Bediüzzaman, empatinin mahiyetini ve İslâm literatüründeki yerini şöyle anlatır: "Kardeşlerinizin meziyetlerini şahıslarınızda ve faziletlerini kendinizde tasavvur edip, onların şerefleriyle şâkirâne iftihar etmektir. Bu, fenâ fi'l-ihvân suretinde güzel bir düsturdur. Kardeşler arasında buna tefânî denilir. Yani, birbirinde fâni olmaktır. Yani, kendi hissiyat-ı nefsaniyesini [nefsi hisleri, çıkarları] unutup, kardeşlerinin meziyetleri ve hissiyatıyla fikren yaşamaktır.
"Zaten mesleğimizin esası uhuvvettir [kardeşliktir]. Peder ile evlât, şeyh ile mürid arasındaki vasıta değildir. Belki hakikî kardeşlik vasıtalarıdır. Mesleğimiz halîliye olduğu için, meşrebimiz hıllettir. Hıllet ise, en yakın dost ve en fedakâr arkadaş ve en güzel takdir edici yoldaş ve en civanmert kardeş olmak iktiza eder. Bu hılletin üssü'l-esası, samimî ihlâstır." (Lem'alar, s. 166.)
Sık sık duyarız:
"Ruhum sana fedâ olsun!"
"Rûhun senin olsun, bana şu tesbihini, kalemini hediye eder misin?"
Hemen hediye ununu seriverir üstüne:
"Bu bana hediye!"
Veya hâtıra ununu serer:
"Yok, imkânsız, veremem, bu filâncanın hediyesidir!"

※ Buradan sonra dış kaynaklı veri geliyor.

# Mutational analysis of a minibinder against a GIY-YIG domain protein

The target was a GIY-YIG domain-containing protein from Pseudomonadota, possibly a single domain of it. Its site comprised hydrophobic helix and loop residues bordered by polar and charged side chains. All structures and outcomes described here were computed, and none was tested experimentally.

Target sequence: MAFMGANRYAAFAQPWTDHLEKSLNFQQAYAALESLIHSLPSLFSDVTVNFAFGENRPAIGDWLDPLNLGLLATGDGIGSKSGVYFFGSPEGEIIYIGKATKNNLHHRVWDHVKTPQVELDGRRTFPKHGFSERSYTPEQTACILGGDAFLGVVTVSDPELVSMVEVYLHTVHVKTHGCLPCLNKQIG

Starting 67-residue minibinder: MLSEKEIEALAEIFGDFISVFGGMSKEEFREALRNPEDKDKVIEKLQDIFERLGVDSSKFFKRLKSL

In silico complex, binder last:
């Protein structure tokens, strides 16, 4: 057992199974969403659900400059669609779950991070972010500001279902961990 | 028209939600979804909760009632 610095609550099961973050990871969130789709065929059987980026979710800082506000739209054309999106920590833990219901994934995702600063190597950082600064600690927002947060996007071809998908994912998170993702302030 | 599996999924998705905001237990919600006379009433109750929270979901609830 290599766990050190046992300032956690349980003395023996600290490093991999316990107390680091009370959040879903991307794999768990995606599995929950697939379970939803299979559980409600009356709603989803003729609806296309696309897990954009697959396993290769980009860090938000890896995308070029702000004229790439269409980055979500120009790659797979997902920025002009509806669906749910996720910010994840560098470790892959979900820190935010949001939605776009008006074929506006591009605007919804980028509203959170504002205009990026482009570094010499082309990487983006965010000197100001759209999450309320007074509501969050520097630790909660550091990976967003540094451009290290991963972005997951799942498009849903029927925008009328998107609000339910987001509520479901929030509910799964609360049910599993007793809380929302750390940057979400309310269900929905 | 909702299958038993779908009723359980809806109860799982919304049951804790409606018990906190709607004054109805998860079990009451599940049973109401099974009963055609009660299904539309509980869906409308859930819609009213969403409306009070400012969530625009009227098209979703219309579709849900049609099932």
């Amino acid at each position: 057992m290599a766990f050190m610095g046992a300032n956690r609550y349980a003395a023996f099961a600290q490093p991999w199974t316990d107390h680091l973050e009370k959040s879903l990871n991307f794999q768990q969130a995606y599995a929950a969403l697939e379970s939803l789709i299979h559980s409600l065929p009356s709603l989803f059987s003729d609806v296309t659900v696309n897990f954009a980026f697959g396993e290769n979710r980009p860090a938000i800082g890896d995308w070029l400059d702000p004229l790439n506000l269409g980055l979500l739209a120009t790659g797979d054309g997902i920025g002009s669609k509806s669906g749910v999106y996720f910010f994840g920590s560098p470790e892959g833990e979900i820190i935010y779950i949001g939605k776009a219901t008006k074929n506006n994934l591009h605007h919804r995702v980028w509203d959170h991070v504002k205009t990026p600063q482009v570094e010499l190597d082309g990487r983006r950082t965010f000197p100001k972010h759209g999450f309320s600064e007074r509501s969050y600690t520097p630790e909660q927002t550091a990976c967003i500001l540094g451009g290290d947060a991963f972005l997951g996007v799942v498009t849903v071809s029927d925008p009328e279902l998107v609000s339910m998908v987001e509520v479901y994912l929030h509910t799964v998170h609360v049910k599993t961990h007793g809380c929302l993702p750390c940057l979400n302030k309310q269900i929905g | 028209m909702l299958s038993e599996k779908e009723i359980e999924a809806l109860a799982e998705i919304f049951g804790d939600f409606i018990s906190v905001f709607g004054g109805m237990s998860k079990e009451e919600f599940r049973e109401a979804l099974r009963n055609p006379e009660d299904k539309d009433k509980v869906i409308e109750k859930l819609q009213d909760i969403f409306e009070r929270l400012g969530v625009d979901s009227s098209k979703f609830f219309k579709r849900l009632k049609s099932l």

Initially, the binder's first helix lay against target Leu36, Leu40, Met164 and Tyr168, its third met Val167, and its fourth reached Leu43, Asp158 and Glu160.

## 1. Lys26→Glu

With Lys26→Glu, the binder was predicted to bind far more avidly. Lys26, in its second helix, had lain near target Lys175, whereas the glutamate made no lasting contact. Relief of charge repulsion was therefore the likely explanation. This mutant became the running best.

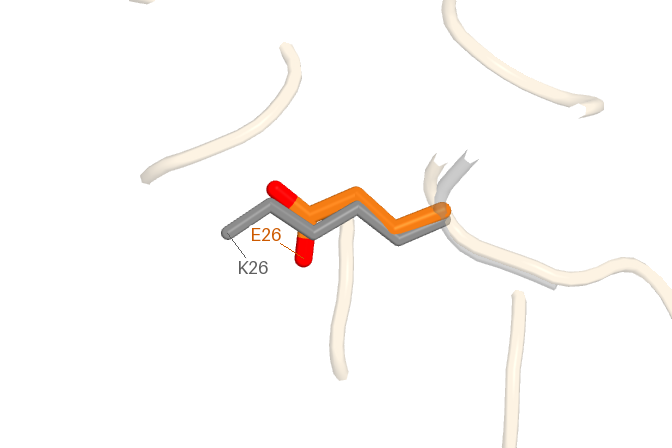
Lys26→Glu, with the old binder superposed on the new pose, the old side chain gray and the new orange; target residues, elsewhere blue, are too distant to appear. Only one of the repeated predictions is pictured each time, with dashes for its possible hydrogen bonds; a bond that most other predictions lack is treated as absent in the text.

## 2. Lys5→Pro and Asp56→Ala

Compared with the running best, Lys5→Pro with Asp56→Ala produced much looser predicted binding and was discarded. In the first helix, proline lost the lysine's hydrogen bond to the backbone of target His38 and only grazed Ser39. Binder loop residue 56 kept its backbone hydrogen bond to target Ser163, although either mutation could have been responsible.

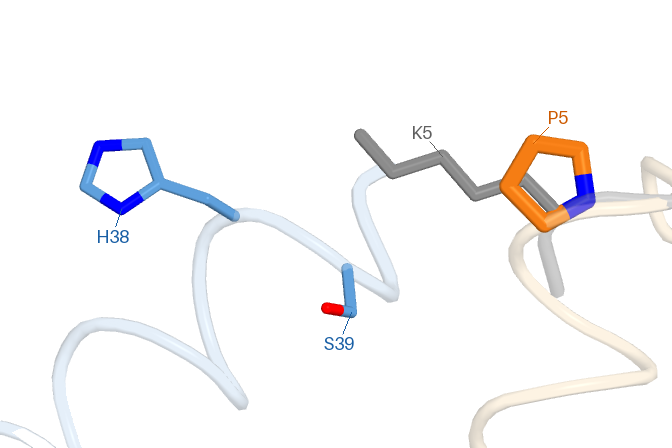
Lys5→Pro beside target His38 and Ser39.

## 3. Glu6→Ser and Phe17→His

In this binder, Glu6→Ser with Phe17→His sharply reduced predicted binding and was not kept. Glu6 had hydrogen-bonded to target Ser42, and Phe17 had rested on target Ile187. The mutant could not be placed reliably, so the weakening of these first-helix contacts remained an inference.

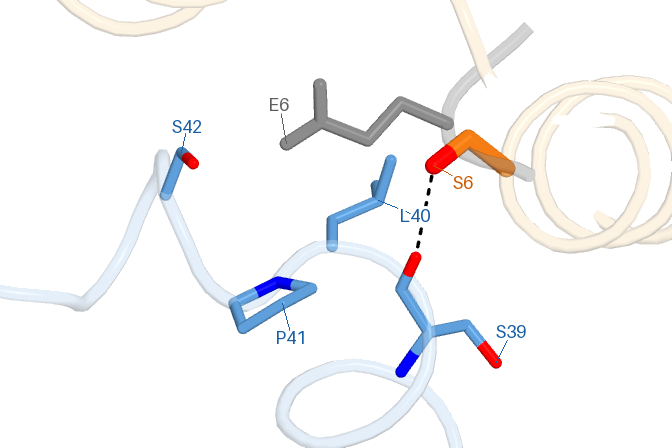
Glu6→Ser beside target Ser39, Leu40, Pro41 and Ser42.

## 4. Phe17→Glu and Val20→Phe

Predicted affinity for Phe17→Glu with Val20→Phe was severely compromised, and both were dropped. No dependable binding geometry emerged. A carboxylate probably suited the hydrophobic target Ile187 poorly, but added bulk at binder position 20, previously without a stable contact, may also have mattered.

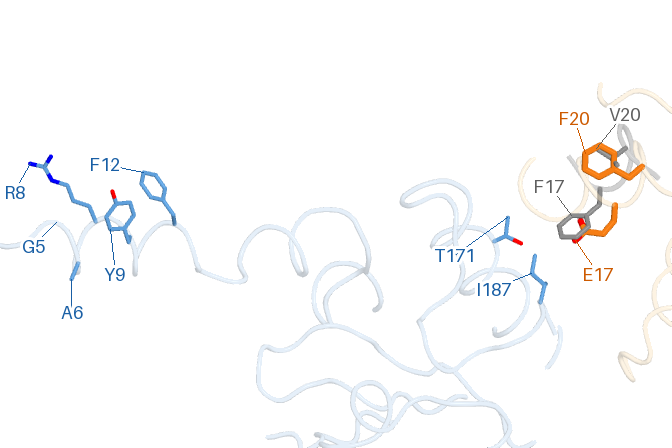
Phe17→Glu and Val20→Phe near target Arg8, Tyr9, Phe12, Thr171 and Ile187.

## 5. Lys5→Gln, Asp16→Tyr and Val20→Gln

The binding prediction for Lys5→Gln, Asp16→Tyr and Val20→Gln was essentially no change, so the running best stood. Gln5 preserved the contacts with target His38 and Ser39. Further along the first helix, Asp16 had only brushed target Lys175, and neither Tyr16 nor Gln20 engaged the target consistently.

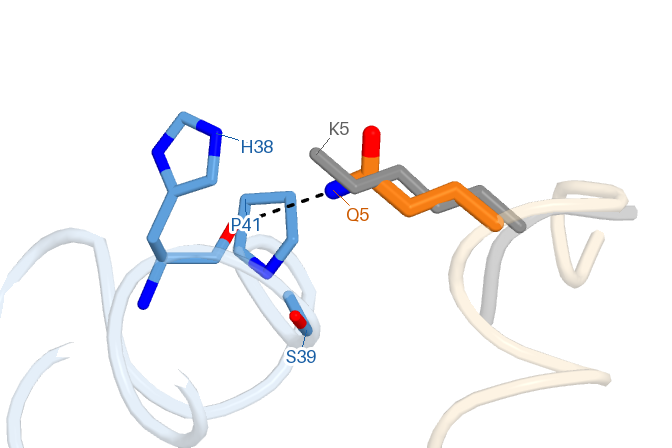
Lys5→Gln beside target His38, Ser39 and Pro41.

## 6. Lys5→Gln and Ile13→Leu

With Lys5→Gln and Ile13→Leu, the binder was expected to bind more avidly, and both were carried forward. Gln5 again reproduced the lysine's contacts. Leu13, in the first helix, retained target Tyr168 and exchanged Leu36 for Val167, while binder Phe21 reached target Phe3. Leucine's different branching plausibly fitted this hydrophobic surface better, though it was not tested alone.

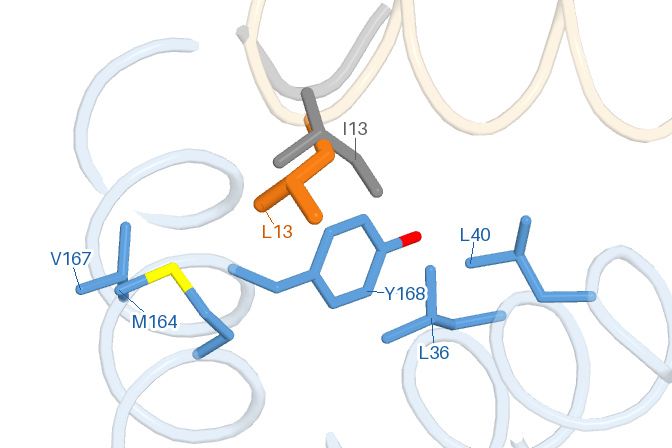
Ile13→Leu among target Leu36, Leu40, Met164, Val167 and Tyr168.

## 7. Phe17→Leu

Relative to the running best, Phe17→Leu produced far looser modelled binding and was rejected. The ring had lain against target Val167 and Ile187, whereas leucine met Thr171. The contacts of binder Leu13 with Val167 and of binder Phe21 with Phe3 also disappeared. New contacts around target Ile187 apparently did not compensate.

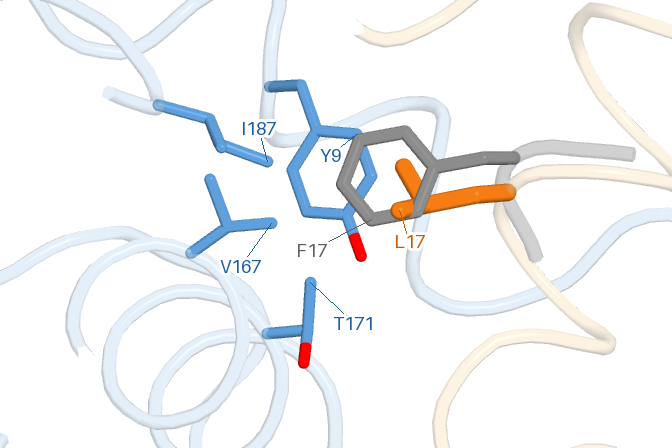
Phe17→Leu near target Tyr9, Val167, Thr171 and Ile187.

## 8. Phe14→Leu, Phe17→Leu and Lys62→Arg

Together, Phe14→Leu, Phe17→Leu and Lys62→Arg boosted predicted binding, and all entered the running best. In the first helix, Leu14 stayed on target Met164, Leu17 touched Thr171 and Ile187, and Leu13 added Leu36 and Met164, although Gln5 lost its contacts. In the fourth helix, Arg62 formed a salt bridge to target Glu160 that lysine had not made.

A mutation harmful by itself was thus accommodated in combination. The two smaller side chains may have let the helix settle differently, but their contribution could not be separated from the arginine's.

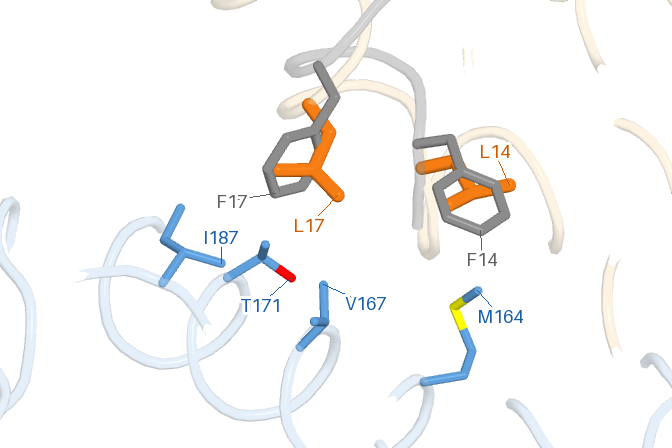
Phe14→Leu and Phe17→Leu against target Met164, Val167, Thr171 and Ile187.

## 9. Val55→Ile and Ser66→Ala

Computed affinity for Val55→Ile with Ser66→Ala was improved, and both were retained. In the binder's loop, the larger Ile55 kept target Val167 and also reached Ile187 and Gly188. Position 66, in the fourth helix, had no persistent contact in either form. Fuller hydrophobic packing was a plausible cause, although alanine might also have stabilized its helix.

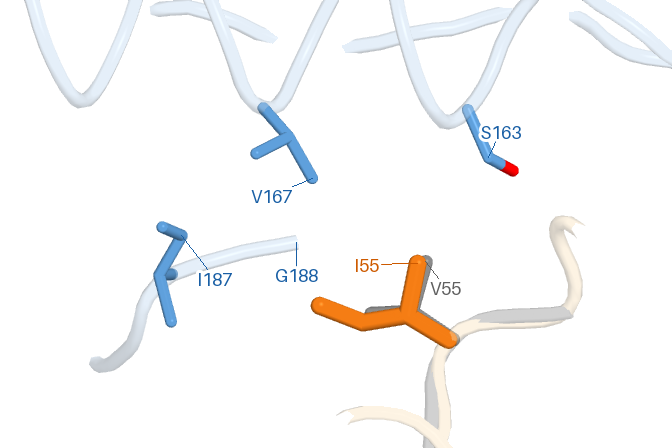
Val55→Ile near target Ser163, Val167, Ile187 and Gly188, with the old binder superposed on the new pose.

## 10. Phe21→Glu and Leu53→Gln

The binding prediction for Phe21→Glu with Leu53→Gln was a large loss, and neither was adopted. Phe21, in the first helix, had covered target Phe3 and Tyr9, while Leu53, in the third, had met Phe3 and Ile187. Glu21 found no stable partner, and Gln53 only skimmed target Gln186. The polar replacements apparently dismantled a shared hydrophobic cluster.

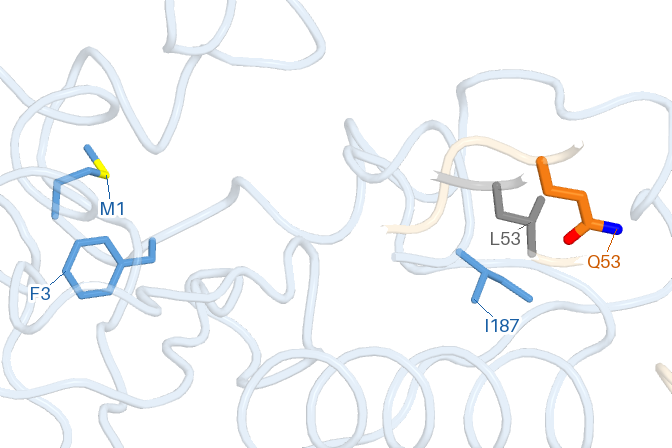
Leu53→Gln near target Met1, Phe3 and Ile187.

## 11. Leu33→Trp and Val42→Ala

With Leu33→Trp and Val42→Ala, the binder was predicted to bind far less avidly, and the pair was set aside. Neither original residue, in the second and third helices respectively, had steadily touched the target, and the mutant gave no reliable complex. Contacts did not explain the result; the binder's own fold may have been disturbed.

Peki insan ruhunu yolda mı bulmuş, en büyük İlâhî hediye değil mi? Bir küçük "şeyi" fedâ edemeyenin, ruhunu feda etmekten bahsetmesi tuhaf değil mi? İnsanoğlunun böyle garip çelişkileri vardır işte. Aslında ruhumuz ve vücudumuz bize emanet. Yani bizim mülkümüz değil. Öyleyse emanet edenin rızası ve istekleri doğrultusunda kullanmak gerekir.